(How to complete this task): Two lines below mark the span: the one containing "## 5. I34→K and R45→M" and the one containing "In helix 2, binder". Set down both, plus every line between, exactly as they stand, and nothing else.

Data entries:
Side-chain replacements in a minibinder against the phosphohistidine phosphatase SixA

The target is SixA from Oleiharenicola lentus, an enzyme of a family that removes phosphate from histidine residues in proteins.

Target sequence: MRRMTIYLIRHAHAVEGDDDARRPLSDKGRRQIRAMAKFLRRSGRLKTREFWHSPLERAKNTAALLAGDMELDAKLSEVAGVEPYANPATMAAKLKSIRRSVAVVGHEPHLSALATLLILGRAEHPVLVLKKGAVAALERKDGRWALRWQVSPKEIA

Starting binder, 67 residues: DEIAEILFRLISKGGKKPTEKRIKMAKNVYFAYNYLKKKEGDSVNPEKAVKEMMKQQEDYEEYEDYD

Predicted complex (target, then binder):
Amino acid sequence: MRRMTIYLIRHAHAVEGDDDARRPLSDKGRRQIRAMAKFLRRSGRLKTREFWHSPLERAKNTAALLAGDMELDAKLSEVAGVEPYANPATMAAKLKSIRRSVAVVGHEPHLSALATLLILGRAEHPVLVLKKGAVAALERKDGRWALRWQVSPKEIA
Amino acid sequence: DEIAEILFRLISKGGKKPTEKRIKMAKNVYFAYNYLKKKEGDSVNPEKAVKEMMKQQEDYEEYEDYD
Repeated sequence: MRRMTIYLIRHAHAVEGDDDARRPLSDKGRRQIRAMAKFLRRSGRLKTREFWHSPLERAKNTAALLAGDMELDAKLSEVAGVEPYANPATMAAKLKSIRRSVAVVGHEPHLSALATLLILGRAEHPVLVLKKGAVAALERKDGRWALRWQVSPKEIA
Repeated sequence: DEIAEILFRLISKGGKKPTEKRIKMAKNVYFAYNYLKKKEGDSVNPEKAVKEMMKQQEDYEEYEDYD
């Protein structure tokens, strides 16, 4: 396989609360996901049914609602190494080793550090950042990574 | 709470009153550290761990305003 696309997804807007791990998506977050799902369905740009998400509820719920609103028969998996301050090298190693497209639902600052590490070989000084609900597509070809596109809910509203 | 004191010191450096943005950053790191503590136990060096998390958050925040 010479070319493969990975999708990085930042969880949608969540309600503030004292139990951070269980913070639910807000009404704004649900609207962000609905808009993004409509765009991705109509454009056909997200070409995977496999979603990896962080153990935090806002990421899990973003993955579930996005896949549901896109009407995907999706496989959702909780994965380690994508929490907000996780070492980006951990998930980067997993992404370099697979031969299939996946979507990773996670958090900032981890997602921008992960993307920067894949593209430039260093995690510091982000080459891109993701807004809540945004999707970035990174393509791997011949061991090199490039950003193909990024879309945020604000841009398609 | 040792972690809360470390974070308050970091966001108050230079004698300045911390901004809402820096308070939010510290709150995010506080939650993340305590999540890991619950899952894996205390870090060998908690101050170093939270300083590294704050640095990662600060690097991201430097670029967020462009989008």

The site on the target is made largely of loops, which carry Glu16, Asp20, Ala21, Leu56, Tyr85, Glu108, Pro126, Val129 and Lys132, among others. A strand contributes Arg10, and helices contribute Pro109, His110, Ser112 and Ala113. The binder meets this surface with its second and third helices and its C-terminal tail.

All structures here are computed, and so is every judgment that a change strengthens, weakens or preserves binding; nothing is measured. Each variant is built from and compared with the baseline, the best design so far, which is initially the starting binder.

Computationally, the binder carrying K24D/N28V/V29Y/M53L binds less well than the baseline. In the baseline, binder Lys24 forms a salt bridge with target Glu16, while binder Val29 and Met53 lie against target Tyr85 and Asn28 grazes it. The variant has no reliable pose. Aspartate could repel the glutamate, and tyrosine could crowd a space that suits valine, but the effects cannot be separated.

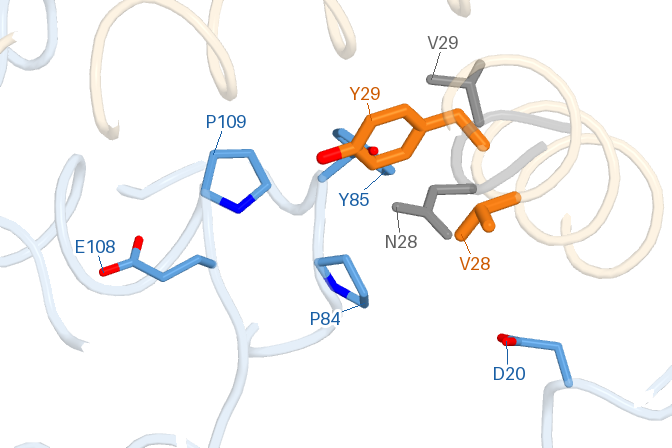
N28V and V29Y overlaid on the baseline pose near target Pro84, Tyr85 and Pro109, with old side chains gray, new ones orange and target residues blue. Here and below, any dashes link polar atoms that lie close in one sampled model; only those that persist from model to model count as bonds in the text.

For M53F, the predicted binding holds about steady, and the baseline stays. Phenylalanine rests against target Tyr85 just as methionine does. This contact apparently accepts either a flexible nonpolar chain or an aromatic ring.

---

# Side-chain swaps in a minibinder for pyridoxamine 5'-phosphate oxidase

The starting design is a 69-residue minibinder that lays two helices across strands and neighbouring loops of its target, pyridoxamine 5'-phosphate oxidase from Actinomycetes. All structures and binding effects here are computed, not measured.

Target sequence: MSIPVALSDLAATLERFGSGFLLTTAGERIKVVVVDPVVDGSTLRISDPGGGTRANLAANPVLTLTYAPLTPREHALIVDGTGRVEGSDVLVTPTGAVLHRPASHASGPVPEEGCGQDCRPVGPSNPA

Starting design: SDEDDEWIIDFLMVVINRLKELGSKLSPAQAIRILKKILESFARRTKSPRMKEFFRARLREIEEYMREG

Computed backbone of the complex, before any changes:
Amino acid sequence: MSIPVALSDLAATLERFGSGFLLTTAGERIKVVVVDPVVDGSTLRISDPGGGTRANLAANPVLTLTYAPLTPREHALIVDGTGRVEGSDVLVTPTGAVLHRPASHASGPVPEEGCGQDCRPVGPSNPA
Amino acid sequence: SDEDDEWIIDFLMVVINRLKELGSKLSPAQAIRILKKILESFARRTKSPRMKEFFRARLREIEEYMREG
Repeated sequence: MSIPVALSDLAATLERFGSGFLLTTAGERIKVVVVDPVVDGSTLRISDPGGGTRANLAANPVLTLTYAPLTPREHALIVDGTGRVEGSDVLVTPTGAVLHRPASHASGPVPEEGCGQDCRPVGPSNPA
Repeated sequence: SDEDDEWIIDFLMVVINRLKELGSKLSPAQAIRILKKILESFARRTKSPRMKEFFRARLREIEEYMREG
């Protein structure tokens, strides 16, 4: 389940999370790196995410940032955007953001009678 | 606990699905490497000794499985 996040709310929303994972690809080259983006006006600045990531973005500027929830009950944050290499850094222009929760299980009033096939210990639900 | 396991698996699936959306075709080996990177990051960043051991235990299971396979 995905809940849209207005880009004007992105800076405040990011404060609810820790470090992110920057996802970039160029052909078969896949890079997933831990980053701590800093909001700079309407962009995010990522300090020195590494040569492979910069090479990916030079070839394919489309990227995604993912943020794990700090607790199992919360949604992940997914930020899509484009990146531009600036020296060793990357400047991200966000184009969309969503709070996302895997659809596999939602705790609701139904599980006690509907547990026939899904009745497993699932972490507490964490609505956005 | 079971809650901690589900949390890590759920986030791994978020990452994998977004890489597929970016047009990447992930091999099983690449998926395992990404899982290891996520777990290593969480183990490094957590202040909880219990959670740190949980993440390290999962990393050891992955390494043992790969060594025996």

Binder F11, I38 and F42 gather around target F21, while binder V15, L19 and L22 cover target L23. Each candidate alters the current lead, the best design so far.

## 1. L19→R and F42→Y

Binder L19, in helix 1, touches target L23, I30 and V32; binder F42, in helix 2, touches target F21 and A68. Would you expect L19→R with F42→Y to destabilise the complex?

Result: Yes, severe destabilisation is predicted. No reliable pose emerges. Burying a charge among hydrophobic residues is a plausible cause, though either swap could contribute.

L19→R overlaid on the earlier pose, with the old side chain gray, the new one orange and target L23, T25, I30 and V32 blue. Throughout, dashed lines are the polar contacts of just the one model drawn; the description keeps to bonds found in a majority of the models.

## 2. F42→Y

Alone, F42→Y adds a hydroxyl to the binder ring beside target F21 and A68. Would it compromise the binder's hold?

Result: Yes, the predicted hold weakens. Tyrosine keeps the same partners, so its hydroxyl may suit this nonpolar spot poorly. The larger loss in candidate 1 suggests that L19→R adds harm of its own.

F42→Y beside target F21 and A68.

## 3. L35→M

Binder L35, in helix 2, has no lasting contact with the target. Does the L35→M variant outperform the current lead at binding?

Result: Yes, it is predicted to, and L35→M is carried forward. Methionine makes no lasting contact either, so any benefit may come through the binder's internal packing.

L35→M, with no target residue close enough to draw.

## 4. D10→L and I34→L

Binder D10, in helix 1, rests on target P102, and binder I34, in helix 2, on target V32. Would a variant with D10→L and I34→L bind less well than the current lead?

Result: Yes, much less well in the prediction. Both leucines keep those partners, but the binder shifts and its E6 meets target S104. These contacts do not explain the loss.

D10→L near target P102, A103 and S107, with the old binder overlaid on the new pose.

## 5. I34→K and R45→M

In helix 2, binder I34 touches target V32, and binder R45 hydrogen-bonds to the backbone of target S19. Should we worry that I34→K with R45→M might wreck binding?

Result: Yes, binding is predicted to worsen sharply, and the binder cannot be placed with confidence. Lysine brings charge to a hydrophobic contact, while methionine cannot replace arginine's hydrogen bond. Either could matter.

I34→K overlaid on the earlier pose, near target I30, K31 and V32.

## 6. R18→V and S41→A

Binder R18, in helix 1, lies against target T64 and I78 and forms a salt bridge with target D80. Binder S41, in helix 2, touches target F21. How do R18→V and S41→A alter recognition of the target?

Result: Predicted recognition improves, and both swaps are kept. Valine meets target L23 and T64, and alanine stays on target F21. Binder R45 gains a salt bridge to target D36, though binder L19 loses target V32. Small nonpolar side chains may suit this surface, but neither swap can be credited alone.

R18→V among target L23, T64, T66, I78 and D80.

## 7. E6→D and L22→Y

(Output for this task):
## 5. I34→K and R45→M

In helix 2, binder I34 touches target V32, and binder R45 hydrogen-bonds to the backbone of target S19. Should we worry that I34→K with R45→M might wreck binding?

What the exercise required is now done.